## Task details
Repeat each entry exactly and drop the pictures.

━━━━━━━━

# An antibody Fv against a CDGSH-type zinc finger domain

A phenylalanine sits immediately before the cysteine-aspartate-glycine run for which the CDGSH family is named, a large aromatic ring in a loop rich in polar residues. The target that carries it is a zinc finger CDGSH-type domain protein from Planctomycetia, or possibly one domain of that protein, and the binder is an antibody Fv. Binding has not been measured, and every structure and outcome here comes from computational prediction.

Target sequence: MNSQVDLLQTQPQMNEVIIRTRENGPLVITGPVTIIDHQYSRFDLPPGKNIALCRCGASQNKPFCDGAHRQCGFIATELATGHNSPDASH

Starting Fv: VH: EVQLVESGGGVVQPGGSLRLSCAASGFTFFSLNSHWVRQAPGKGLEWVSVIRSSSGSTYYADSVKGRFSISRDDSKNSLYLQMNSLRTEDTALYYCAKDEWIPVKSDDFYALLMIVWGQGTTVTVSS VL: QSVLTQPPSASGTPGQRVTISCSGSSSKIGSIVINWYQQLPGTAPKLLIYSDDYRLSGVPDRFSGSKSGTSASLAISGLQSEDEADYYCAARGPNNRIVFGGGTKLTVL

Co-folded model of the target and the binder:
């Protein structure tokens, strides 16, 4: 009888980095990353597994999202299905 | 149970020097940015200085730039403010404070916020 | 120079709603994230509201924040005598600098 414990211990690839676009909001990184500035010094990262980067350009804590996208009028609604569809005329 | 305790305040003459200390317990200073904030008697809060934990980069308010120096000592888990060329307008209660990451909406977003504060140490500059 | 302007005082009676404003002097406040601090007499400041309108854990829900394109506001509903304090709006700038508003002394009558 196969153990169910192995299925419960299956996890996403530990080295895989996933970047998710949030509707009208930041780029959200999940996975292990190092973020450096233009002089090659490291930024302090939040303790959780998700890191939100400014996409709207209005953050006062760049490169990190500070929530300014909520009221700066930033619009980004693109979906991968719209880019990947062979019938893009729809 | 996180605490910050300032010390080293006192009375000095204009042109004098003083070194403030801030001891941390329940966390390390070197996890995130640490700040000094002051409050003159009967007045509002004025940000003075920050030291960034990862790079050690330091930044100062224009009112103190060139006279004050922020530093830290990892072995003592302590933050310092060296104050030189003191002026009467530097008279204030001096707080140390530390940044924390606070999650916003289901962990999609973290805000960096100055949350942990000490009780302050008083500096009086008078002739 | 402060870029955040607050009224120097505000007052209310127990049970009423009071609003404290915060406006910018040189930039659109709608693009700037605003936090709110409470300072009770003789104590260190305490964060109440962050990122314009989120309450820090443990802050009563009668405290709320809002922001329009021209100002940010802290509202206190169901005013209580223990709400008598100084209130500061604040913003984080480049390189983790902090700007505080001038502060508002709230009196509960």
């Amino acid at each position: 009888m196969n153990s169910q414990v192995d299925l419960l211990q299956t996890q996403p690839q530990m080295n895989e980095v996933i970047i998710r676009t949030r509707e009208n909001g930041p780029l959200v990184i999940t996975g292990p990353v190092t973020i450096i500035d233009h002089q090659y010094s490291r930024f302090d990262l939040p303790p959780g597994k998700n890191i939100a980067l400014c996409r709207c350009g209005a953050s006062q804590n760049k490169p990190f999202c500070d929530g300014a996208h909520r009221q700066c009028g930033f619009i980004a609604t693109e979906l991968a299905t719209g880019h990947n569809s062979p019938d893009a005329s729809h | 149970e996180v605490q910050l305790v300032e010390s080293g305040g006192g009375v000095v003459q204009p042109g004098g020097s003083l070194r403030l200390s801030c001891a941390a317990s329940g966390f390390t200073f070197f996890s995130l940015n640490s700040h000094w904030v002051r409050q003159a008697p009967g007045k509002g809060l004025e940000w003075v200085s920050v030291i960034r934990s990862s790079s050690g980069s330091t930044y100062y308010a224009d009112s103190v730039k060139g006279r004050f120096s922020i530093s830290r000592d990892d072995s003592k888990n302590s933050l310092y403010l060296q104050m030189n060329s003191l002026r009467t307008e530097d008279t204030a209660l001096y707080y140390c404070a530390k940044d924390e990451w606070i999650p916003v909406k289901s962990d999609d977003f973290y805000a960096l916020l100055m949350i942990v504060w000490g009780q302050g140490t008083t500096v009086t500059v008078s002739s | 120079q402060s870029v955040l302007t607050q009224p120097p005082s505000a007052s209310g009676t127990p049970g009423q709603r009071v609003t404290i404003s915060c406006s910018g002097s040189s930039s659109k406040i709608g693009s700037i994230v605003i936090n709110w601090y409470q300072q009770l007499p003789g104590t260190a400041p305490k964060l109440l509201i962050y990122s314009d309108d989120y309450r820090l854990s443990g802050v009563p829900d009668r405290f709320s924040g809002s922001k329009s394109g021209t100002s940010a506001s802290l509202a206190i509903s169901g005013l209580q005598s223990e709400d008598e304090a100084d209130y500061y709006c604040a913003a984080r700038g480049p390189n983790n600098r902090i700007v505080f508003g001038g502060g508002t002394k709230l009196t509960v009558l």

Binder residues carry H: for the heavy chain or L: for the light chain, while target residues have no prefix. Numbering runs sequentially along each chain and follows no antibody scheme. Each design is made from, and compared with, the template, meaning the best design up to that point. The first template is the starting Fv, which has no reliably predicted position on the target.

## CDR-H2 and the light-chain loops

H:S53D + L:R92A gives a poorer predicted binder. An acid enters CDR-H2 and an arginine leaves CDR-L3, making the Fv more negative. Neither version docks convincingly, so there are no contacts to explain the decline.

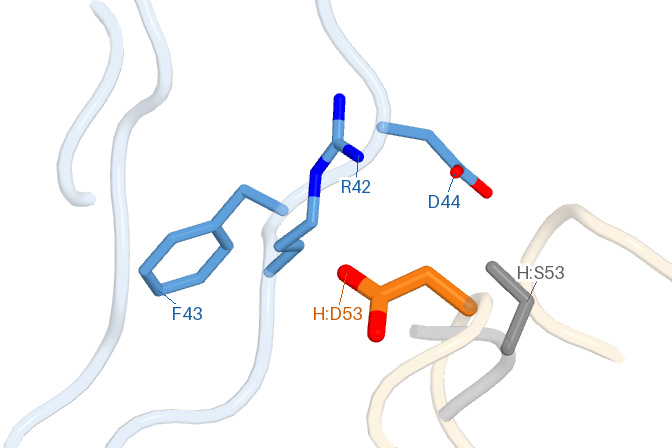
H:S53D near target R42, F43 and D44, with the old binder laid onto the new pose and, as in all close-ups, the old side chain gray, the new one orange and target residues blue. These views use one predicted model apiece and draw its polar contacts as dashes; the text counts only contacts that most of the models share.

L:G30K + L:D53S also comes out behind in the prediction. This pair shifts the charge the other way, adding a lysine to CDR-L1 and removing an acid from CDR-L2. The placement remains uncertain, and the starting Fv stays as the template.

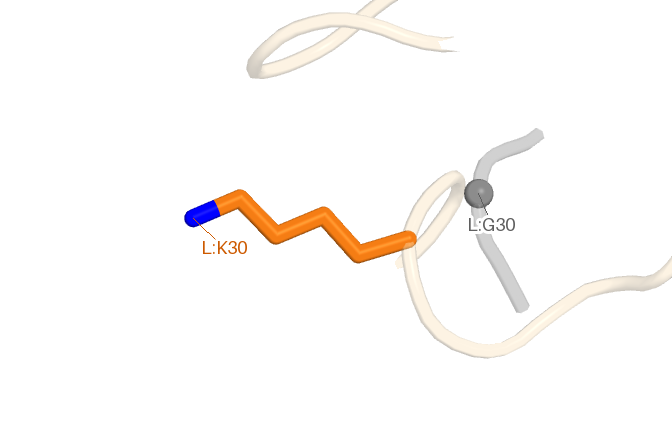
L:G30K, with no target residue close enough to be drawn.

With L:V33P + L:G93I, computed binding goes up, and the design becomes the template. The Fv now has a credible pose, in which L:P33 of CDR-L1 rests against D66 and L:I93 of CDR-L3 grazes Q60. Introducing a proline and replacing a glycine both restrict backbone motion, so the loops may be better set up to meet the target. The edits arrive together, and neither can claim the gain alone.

━━━━━━━━

## Task output
# An antibody Fv against a CDGSH-type zinc finger domain

A phenylalanine sits immediately before the cysteine-aspartate-glycine run for which the CDGSH family is named, a large aromatic ring in a loop rich in polar residues. The target that carries it is a zinc finger CDGSH-type domain protein from Planctomycetia, or possibly one domain of that protein, and the binder is an antibody Fv. Binding has not been measured, and every structure and outcome here comes from computational prediction.

Target sequence: MNSQVDLLQTQPQMNEVIIRTRENGPLVITGPVTIIDHQYSRFDLPPGKNIALCRCGASQNKPFCDGAHRQCGFIATELATGHNSPDASH

Starting Fv: VH: EVQLVESGGGVVQPGGSLRLSCAASGFTFFSLNSHWVRQAPGKGLEWVSVIRSSSGSTYYADSVKGRFSISRDDSKNSLYLQMNSLRTEDTALYYCAKDEWIPVKSDDFYALLMIVWGQGTTVTVSS VL: QSVLTQPPSASGTPGQRVTISCSGSSSKIGSIVINWYQQLPGTAPKLLIYSDDYRLSGVPDRFSGSKSGTSASLAISGLQSEDEADYYCAARGPNNRIVFGGGTKLTVL

Co-folded model of the target and the binder:
């Protein structure tokens, strides 16, 4: 009888980095990353597994999202299905 | 149970020097940015200085730039403010404070916020 | 120079709603994230509201924040005598600098 414990211990690839676009909001990184500035010094990262980067350009804590996208009028609604569809005329 | 305790305040003459200390317990200073904030008697809060934990980069308010120096000592888990060329307008209660990451909406977003504060140490500059 | 302007005082009676404003002097406040601090007499400041309108854990829900394109506001509903304090709006700038508003002394009558 196969153990169910192995299925419960299956996890996403530990080295895989996933970047998710949030509707009208930041780029959200999940996975292990190092973020450096233009002089090659490291930024302090939040303790959780998700890191939100400014996409709207209005953050006062760049490169990190500070929530300014909520009221700066930033619009980004693109979906991968719209880019990947062979019938893009729809 | 996180605490910050300032010390080293006192009375000095204009042109004098003083070194403030801030001891941390329940966390390390070197996890995130640490700040000094002051409050003159009967007045509002004025940000003075920050030291960034990862790079050690330091930044100062224009009112103190060139006279004050922020530093830290990892072995003592302590933050310092060296104050030189003191002026009467530097008279204030001096707080140390530390940044924390606070999650916003289901962990999609973290805000960096100055949350942990000490009780302050008083500096009086008078002739 | 402060870029955040607050009224120097505000007052209310127990049970009423009071609003404290915060406006910018040189930039659109709608693009700037605003936090709110409470300072009770003789104590260190305490964060109440962050990122314009989120309450820090443990802050009563009668405290709320809002922001329009021209100002940010802290509202206190169901005013209580223990709400008598100084209130500061604040913003984080480049390189983790902090700007505080001038502060508002709230009196509960």
């Amino acid at each position: 009888m196969n153990s169910q414990v192995d299925l419960l211990q299956t996890q996403p690839q530990m080295n895989e980095v996933i970047i998710r676009t949030r509707e009208n909001g930041p780029l959200v990184i999940t996975g292990p990353v190092t973020i450096i500035d233009h002089q090659y010094s490291r930024f302090d990262l939040p303790p959780g597994k998700n890191i939100a980067l400014c996409r709207c350009g209005a953050s006062q804590n760049k490169p990190f999202c500070d929530g300014a996208h909520r009221q700066c009028g930033f619009i980004a609604t693109e979906l991968a299905t719209g880019h990947n569809s062979p019938d893009a005329s729809h | 149970e996180v605490q910050l305790v300032e010390s080293g305040g006192g009375v000095v003459q204009p042109g004098g020097s003083l070194r403030l200390s801030c001891a941390a317990s329940g966390f390390t200073f070197f996890s995130l940015n640490s700040h000094w904030v002051r409050q003159a008697p009967g007045k509002g809060l004025e940000w003075v200085s920050v030291i960034r934990s990862s790079s050690g980069s330091t930044y100062y308010a224009d009112s103190v730039k060139g006279r004050f120096s922020i530093s830290r000592d990892d072995s003592k888990n302590s933050l310092y403010l060296q104050m030189n060329s003191l002026r009467t307008e530097d008279t204030a209660l001096y707080y140390c404070a530390k940044d924390e990451w606070i999650p916003v909406k289901s962990d999609d977003f973290y805000a960096l916020l100055m949350i942990v504060w000490g009780q302050g140490t008083t500096v009086t500059v008078s002739s | 120079q402060s870029v955040l302007t607050q009224p120097p005082s505000a007052s209310g009676t127990p049970g009423q709603r009071v609003t404290i404003s915060c406006s910018g002097s040189s930039s659109k406040i709608g693009s700037i994230v605003i936090n709110w601090y409470q300072q009770l007499p003789g104590t260190a400041p305490k964060l109440l509201i962050y990122s314009d309108d989120y309450r820090l854990s443990g802050v009563p829900d009668r405290f709320s924040g809002s922001k329009s394109g021209t100002s940010a506001s802290l509202a206190i509903s169901g005013l209580q005598s223990e709400d008598e304090a100084d209130y500061y709006c604040a913003a984080r700038g480049p390189n983790n600098r902090i700007v505080f508003g001038g502060g508002t002394k709230l009196t509960v009558l």

Binder residues carry H: for the heavy chain or L: for the light chain, while target residues have no prefix. Numbering runs sequentially along each chain and follows no antibody scheme. Each design is made from, and compared with, the template, meaning the best design up to that point. The first template is the starting Fv, which has no reliably predicted position on the target.

## CDR-H2 and the light-chain loops

H:S53D + L:R92A gives a poorer predicted binder. An acid enters CDR-H2 and an arginine leaves CDR-L3, making the Fv more negative. Neither version docks convincingly, so there are no contacts to explain the decline.

H:S53D near target R42, F43 and D44, with the old binder laid onto the new pose and, as in all close-ups, the old side chain gray, the new one orange and target residues blue. These views use one predicted model apiece and draw its polar contacts as dashes; the text counts only contacts that most of the models share.

L:G30K + L:D53S also comes out behind in the prediction. This pair shifts the charge the other way, adding a lysine to CDR-L1 and removing an acid from CDR-L2. The placement remains uncertain, and the starting Fv stays as the template.

L:G30K, with no target residue close enough to be drawn.

With L:V33P + L:G93I, computed binding goes up, and the design becomes the template. The Fv now has a credible pose, in which L:P33 of CDR-L1 rests against D66 and L:I93 of CDR-L3 grazes Q60. Introducing a proline and replacing a glycine both restrict backbone motion, so the loops may be better set up to meet the target. The edits arrive together, and neither can claim the gain alone.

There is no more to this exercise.